Take the Aral Sea, a giant salt lake between Kazakhstan and Uzbekistan in central Asia that is rapidly being turned into a dust bowl, destroying a unique ecosystem and with it the livelihoods and health of many of the region's 5 million people. This environmental catastrophe, today a source of tension between five nations, is a consequence of the former Soviet Union's policy of diverting water from the rivers that feed the Aral Sea to irrigate its vast plantations of cotton.

Such aberrations are not the exclusive preserve of socialist planning — witness Saudi Arabia's draining of its aquifers in the 1980s and 1990s in order to become an exporter of wheat, and the continuing obscenity of sprinklers watering golf courses in the parched western United States. We need to move away from such misguided adventures, which will require more decisions about water resources being taken in close consultation with local water users.

Most fundamentally, however, averting the global water crisis will require developed nations to summon the political will — and hard cash — to help the world's poorest countries tackle water-borne disease, and put their use of water on the path to sustainability.
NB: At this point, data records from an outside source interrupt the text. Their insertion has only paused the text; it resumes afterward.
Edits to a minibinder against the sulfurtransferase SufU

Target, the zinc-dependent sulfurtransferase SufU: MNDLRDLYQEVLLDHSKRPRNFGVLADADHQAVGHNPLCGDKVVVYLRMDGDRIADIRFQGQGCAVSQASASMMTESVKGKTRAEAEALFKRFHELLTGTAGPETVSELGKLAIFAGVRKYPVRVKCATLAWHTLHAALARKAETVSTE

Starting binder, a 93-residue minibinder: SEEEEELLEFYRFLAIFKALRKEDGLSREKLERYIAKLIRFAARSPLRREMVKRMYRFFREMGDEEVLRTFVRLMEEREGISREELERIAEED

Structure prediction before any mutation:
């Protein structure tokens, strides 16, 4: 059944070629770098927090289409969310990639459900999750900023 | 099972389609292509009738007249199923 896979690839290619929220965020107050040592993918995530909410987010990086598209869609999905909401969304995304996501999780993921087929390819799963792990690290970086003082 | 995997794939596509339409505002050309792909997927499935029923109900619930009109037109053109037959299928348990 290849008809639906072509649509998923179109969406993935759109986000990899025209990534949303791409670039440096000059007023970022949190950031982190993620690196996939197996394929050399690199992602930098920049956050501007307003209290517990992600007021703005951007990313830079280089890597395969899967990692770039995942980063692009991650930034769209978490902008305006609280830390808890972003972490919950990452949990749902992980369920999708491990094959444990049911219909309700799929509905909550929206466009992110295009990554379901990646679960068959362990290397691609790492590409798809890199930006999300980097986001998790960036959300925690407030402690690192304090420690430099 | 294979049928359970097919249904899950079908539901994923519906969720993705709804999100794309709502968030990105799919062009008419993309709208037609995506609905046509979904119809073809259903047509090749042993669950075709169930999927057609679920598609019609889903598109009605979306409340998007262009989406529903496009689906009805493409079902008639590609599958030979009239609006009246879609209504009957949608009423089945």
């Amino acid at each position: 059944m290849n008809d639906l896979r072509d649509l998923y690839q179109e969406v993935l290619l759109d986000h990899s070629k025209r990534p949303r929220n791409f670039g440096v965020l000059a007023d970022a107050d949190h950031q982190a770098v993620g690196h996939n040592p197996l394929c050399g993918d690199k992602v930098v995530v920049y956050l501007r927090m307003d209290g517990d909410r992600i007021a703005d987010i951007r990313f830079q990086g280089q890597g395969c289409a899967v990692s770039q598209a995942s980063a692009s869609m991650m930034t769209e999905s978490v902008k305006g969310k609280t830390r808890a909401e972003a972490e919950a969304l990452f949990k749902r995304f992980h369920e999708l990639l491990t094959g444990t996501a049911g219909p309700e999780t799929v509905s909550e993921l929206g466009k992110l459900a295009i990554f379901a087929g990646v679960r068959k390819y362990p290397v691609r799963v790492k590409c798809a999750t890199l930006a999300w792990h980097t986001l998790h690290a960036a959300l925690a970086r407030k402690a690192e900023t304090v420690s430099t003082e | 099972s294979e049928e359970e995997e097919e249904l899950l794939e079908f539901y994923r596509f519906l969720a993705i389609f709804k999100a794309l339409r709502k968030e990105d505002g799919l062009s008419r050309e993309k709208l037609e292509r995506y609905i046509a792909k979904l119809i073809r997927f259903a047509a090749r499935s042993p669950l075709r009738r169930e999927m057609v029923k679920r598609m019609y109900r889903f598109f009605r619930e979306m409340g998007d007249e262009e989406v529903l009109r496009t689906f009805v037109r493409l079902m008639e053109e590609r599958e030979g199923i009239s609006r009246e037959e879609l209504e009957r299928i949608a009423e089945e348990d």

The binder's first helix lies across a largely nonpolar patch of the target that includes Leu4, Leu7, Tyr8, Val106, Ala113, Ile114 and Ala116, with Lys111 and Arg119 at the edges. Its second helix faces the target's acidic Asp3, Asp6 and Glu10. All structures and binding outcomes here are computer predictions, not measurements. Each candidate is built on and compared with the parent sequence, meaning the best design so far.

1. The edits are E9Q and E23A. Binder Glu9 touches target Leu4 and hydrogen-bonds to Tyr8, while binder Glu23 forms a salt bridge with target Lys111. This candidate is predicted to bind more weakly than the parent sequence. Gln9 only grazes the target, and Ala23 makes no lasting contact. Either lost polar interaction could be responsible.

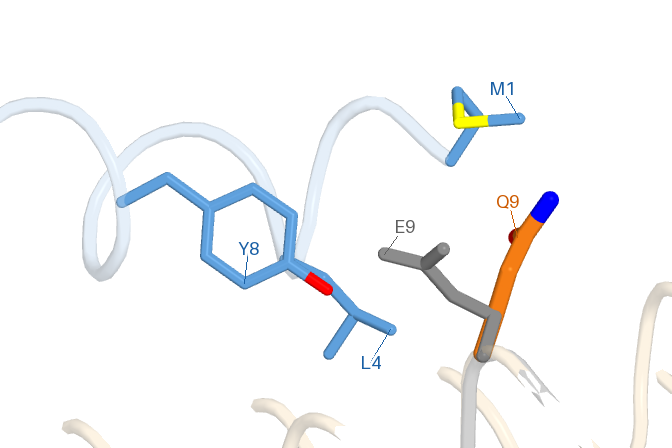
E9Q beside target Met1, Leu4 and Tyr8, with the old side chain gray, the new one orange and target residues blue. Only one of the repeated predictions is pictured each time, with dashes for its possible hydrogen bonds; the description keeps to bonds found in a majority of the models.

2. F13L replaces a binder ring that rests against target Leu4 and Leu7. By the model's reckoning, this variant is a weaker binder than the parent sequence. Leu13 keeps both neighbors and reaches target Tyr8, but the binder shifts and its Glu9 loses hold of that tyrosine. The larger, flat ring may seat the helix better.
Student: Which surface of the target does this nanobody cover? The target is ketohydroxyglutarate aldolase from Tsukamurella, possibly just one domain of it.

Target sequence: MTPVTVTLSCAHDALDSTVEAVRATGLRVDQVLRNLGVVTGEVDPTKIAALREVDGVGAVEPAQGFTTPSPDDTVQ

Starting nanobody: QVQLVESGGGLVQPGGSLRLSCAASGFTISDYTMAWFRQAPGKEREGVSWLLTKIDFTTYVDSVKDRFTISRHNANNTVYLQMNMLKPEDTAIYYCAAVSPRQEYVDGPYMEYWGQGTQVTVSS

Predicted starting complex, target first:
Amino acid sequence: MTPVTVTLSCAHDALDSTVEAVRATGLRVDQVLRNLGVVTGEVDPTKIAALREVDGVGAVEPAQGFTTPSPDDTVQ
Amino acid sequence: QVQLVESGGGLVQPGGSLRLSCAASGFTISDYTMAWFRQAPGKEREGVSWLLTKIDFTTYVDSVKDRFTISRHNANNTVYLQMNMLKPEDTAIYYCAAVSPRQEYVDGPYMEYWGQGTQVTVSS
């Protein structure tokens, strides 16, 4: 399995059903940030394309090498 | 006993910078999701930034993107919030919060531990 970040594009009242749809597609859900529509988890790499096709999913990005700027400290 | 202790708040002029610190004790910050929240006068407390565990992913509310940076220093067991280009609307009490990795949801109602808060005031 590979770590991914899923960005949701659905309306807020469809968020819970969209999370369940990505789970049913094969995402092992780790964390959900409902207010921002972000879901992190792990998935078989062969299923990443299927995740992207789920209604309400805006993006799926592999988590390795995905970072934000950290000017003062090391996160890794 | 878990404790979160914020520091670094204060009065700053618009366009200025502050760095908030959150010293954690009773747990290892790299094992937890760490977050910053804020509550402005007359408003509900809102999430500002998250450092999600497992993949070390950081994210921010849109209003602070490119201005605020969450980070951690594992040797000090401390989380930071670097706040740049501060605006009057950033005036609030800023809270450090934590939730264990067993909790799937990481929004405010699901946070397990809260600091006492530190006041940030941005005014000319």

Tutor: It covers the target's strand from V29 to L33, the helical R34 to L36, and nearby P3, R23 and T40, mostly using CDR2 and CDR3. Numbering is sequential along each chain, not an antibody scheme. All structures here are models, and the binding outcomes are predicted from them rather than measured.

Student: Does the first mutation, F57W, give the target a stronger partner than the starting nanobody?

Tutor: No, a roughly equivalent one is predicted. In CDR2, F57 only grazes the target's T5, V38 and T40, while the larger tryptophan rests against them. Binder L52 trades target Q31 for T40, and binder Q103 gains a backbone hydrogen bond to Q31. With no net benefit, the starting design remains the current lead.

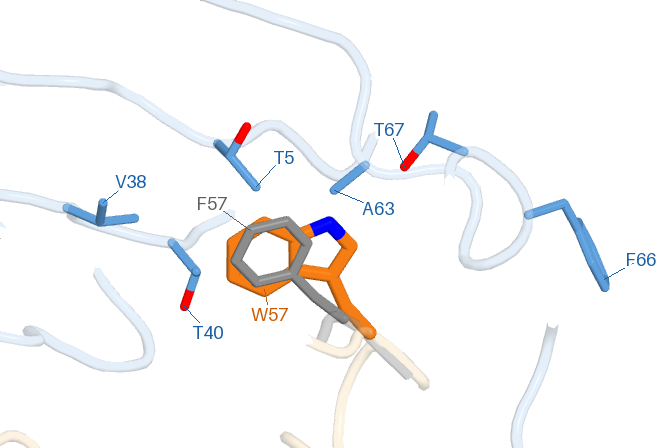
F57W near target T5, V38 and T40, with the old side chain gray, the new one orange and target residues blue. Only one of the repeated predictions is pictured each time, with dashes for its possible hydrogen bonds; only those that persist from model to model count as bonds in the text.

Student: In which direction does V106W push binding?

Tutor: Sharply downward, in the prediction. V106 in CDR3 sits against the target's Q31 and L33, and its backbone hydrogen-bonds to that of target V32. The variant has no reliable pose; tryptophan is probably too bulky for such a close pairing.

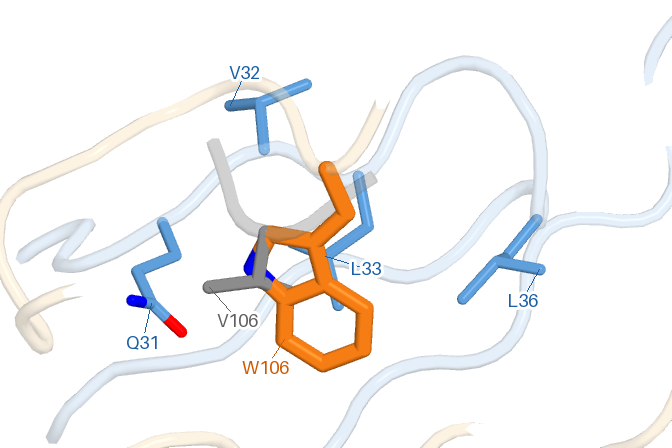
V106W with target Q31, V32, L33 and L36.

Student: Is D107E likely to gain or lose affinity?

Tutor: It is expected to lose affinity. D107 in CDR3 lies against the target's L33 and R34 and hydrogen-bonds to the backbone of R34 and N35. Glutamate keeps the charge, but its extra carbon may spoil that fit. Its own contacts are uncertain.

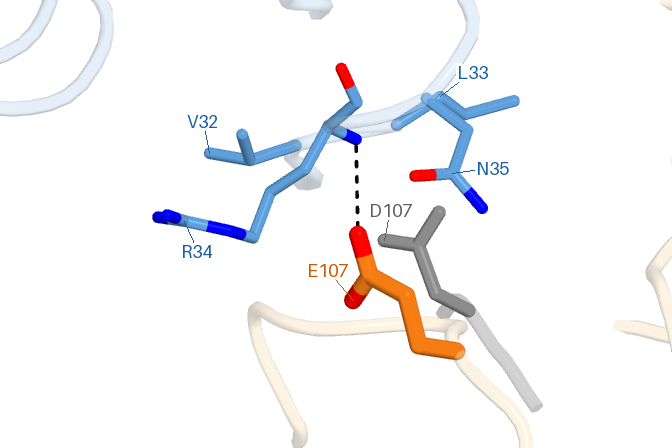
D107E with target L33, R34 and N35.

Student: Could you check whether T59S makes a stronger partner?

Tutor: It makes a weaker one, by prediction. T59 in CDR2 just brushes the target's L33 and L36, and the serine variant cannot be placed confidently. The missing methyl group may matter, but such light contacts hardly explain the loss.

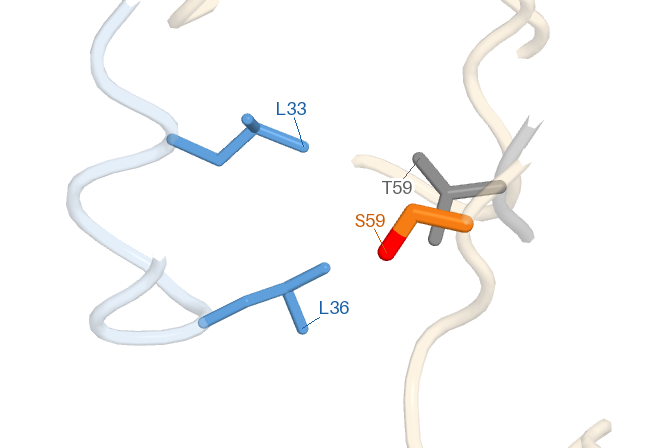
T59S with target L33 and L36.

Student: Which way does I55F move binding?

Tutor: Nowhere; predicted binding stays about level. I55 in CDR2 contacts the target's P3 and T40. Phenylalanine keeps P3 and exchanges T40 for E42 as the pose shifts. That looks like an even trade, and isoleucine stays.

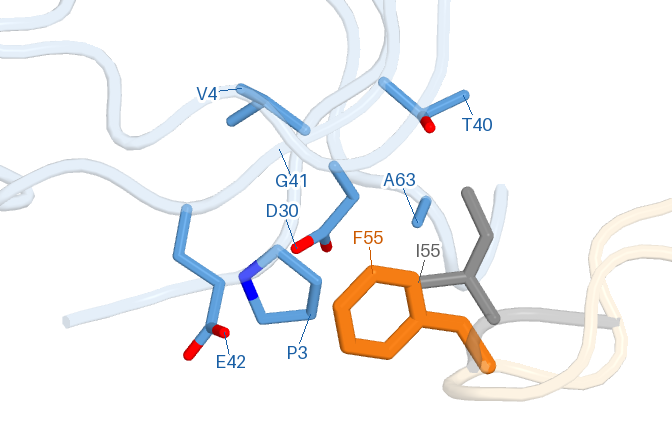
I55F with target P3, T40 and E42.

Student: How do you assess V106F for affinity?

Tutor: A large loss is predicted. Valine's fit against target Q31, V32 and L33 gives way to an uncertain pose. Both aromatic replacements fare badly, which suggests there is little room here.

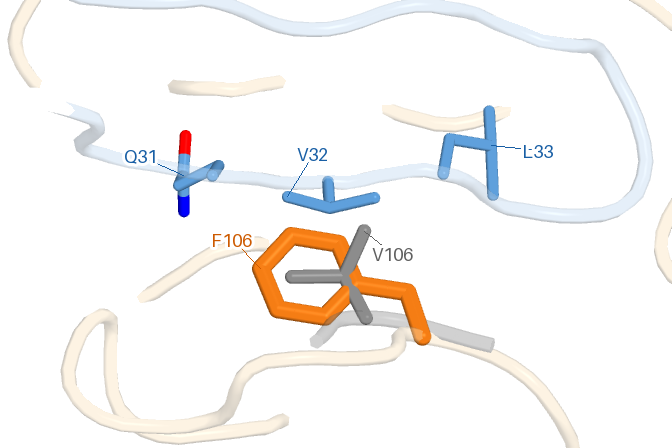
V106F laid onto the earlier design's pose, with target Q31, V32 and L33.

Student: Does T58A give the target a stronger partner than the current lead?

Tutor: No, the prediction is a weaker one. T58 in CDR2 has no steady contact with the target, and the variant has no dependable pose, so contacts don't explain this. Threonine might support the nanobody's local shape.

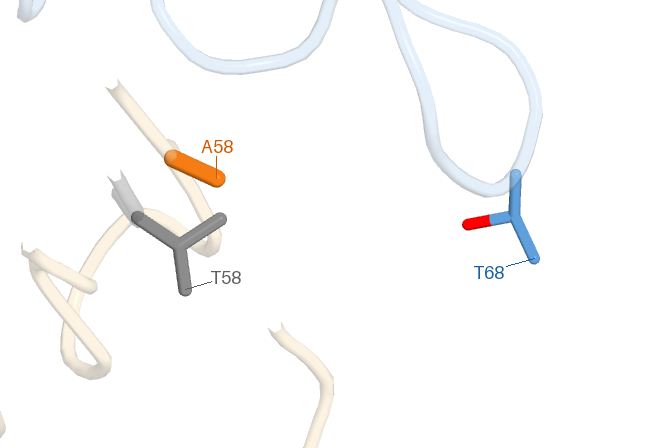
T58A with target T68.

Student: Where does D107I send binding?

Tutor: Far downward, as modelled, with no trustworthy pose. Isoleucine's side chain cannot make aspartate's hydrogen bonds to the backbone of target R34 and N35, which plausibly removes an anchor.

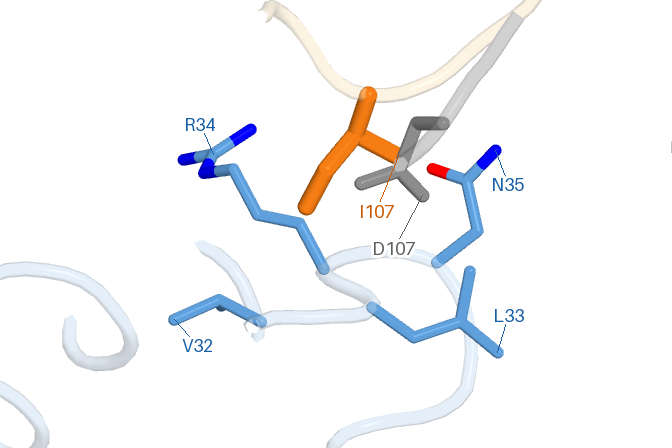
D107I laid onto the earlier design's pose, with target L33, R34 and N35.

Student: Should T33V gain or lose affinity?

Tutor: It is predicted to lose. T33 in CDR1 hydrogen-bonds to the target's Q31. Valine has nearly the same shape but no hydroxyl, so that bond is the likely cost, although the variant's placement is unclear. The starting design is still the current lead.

Officially, the world has already signed up to the goal of halving the number of people lacking access to safe drinking water by 2015. But this will cost tens of billions of dollars, and even before the crisis in Iraq consumed their attention, world leaders were showing little commitment to providing the necessary funds.

The 3rd World Water Forum is in danger of becoming “the biggest and most expensive non-event in history”, one official with a UN agency confided to Nature last week. For the sake of the billion-plus people for whom having a drink of water involves a game of microbiological Russian roulette, things have to change.